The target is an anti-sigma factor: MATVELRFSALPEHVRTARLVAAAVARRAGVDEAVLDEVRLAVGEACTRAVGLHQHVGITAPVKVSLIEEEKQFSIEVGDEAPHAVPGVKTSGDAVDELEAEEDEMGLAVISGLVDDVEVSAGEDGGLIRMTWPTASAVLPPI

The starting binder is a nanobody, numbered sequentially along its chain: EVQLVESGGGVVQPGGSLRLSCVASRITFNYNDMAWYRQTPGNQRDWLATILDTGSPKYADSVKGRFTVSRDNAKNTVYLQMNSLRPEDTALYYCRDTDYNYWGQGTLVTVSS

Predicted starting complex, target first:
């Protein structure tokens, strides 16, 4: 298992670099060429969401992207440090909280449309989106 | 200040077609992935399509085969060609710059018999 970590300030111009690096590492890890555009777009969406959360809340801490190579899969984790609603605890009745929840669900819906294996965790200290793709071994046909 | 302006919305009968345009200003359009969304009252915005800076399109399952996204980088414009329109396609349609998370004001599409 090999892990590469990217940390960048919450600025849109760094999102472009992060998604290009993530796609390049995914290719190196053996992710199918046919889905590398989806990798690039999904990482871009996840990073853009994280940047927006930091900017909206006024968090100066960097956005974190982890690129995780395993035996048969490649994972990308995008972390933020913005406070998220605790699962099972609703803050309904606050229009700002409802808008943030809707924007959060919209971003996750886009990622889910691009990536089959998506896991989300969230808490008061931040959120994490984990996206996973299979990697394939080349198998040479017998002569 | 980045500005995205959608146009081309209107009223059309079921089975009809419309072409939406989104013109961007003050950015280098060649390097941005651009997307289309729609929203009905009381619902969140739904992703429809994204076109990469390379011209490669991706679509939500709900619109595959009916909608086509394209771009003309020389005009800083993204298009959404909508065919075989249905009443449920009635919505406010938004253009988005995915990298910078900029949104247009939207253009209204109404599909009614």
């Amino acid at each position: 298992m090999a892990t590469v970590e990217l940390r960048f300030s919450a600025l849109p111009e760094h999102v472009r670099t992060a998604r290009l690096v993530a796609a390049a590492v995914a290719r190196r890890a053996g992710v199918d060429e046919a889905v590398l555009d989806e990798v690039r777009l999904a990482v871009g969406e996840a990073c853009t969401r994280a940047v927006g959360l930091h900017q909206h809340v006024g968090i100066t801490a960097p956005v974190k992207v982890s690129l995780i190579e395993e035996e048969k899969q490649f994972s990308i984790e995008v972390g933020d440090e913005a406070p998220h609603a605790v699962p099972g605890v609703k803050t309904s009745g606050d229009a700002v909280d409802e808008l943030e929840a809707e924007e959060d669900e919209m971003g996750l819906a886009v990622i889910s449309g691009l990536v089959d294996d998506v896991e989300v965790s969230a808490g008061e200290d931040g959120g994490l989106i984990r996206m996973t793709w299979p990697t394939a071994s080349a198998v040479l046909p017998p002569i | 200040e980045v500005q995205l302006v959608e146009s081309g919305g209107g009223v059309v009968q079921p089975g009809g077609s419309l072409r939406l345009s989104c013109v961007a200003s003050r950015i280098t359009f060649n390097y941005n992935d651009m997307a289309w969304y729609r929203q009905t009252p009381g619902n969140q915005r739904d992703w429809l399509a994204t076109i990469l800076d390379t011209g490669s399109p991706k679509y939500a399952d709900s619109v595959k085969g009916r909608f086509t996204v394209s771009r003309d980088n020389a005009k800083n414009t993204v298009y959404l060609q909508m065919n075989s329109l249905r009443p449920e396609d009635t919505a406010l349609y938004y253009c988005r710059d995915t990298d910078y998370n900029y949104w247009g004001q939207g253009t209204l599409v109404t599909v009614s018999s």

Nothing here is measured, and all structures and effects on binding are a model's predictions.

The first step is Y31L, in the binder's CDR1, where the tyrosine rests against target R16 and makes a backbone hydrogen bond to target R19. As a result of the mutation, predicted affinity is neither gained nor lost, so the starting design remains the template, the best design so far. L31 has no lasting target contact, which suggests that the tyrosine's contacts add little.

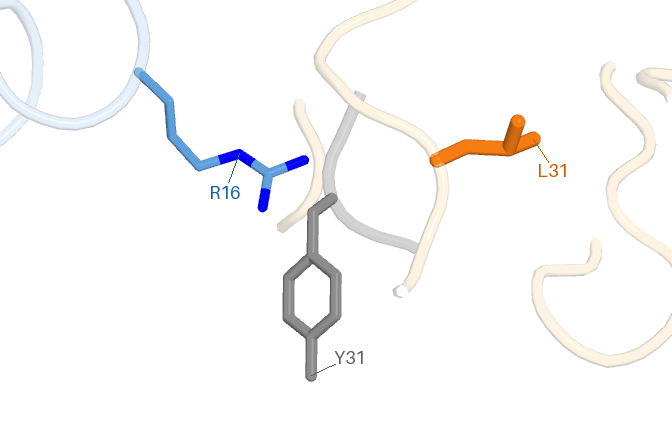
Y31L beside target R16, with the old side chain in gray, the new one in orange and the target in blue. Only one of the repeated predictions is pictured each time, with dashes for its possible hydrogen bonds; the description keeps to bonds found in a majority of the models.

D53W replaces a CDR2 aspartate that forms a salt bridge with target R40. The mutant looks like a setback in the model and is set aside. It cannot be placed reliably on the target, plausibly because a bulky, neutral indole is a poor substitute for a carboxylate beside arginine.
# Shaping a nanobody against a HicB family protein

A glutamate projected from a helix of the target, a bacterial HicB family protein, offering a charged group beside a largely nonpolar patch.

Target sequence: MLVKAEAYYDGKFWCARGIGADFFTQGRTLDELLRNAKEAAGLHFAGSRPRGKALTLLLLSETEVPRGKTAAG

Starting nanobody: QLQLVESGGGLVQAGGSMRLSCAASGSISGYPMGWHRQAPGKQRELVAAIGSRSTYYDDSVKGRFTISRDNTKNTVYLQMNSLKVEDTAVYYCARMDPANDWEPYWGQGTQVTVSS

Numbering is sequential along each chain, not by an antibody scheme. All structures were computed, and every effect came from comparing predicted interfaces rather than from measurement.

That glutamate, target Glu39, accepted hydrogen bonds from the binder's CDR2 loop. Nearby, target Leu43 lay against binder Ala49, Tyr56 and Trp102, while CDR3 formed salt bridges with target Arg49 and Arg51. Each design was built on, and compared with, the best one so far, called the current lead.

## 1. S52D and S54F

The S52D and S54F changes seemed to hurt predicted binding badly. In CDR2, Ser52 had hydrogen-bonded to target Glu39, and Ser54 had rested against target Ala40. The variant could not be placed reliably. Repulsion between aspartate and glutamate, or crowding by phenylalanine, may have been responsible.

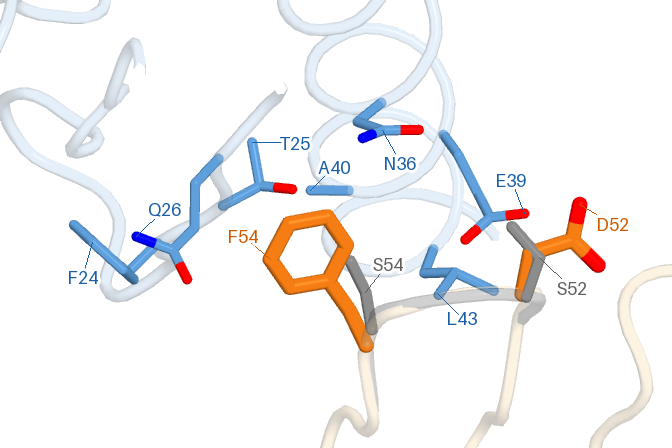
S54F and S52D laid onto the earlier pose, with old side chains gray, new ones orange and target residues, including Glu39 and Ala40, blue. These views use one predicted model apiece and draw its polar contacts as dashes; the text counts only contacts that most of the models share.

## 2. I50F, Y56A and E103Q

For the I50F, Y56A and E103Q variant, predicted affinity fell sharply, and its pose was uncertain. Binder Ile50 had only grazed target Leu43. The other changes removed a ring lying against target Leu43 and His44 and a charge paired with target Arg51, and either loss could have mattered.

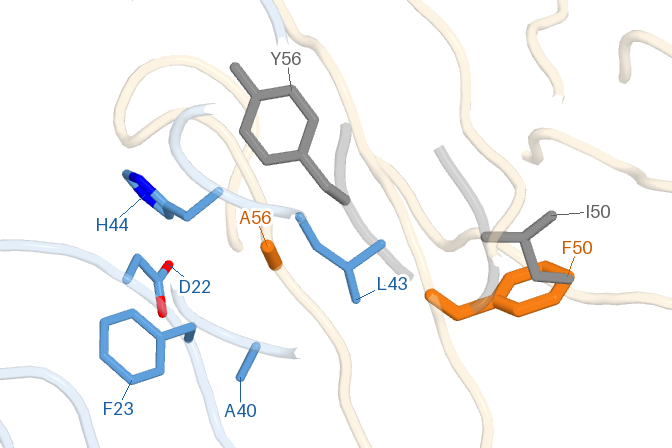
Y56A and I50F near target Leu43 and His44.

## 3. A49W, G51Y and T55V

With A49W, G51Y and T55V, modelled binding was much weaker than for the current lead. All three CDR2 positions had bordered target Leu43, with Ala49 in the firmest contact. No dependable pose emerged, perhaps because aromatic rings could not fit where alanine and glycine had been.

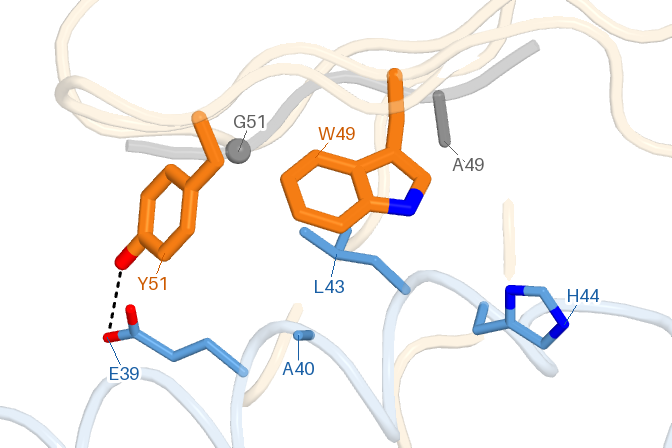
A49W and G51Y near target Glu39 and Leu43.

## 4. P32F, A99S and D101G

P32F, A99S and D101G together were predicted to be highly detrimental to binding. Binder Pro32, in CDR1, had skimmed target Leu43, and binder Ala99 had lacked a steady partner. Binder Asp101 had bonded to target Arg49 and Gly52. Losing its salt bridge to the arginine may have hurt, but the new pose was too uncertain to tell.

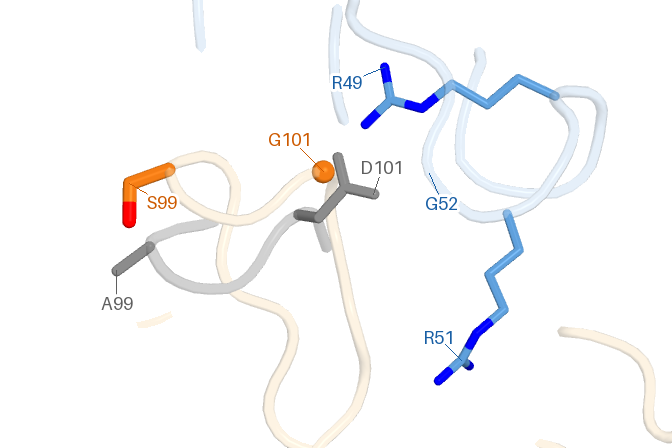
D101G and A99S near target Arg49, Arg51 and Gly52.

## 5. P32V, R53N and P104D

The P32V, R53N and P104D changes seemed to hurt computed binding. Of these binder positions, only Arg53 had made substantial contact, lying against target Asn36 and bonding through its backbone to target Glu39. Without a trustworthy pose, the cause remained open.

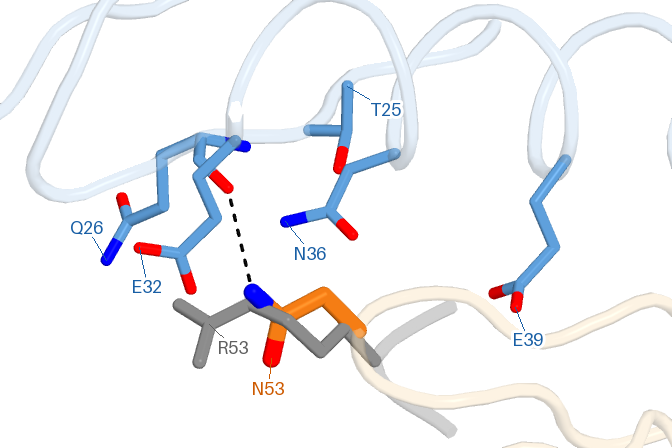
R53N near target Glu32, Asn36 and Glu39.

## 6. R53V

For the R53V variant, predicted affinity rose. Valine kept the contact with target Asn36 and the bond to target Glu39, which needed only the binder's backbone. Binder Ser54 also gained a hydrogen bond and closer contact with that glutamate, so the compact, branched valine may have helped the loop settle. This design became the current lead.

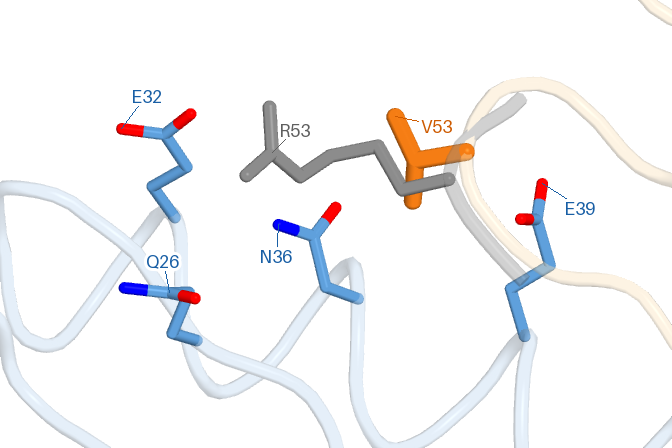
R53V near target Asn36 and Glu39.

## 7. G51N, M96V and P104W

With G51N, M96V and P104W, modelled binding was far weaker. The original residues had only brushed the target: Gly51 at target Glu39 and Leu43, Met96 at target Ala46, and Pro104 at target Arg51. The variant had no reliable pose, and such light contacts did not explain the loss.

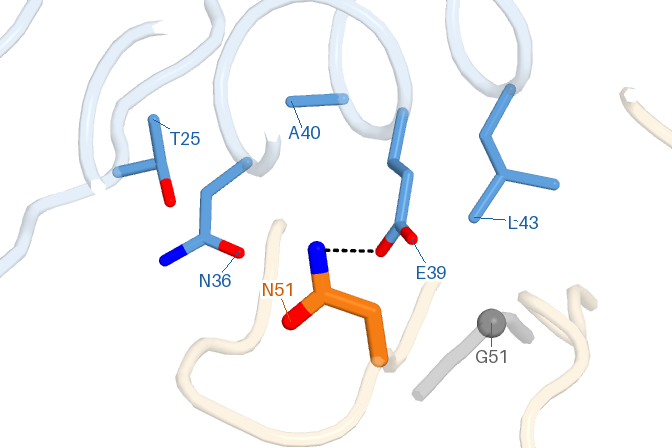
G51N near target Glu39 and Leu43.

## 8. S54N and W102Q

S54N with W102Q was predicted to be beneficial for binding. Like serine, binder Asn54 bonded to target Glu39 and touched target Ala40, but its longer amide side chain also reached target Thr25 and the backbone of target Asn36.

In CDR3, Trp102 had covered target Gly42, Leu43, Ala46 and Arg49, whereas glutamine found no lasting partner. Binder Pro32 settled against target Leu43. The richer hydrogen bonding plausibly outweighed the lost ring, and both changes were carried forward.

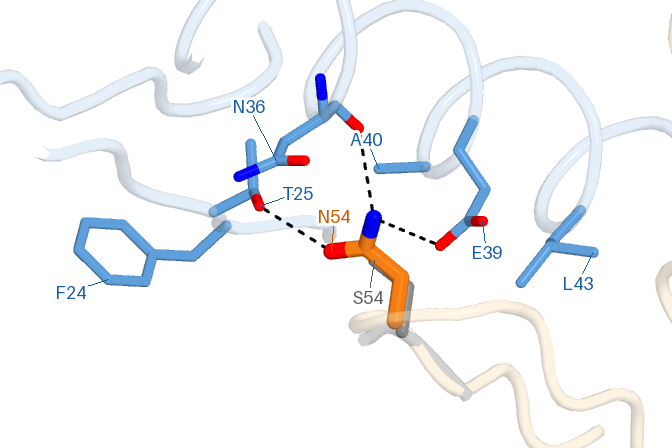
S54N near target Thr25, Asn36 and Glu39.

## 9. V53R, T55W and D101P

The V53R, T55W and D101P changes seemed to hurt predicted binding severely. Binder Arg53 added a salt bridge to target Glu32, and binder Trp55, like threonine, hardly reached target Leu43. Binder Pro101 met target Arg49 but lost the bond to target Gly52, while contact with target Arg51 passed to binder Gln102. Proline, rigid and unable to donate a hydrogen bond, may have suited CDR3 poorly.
--------------------
## [WORK REQUIRED]
From the line that contains "R53N near target Glu32, Asn36 and Glu39." through the last line of the entries, transcribe every line exactly, leaving out the pictures.

## [OUTPUT FOR THIS EXERCISE]
R53N near target Glu32, Asn36 and Glu39.

## 6. R53V

For the R53V variant, predicted affinity rose. Valine kept the contact with target Asn36 and the bond to target Glu39, which needed only the binder's backbone. Binder Ser54 also gained a hydrogen bond and closer contact with that glutamate, so the compact, branched valine may have helped the loop settle. This design became the current lead.

R53V near target Asn36 and Glu39.

## 7. G51N, M96V and P104W

With G51N, M96V and P104W, modelled binding was far weaker. The original residues had only brushed the target: Gly51 at target Glu39 and Leu43, Met96 at target Ala46, and Pro104 at target Arg51. The variant had no reliable pose, and such light contacts did not explain the loss.

G51N near target Glu39 and Leu43.

## 8. S54N and W102Q

S54N with W102Q was predicted to be beneficial for binding. Like serine, binder Asn54 bonded to target Glu39 and touched target Ala40, but its longer amide side chain also reached target Thr25 and the backbone of target Asn36.

In CDR3, Trp102 had covered target Gly42, Leu43, Ala46 and Arg49, whereas glutamine found no lasting partner. Binder Pro32 settled against target Leu43. The richer hydrogen bonding plausibly outweighed the lost ring, and both changes were carried forward.

S54N near target Thr25, Asn36 and Glu39.

## 9. V53R, T55W and D101P

The V53R, T55W and D101P changes seemed to hurt predicted binding severely. Binder Arg53 added a salt bridge to target Glu32, and binder Trp55, like threonine, hardly reached target Leu43. Binder Pro101 met target Arg49 but lost the bond to target Gly52, while contact with target Arg51 passed to binder Gln102. Proline, rigid and unable to donate a hydrogen bond, may have suited CDR3 poorly.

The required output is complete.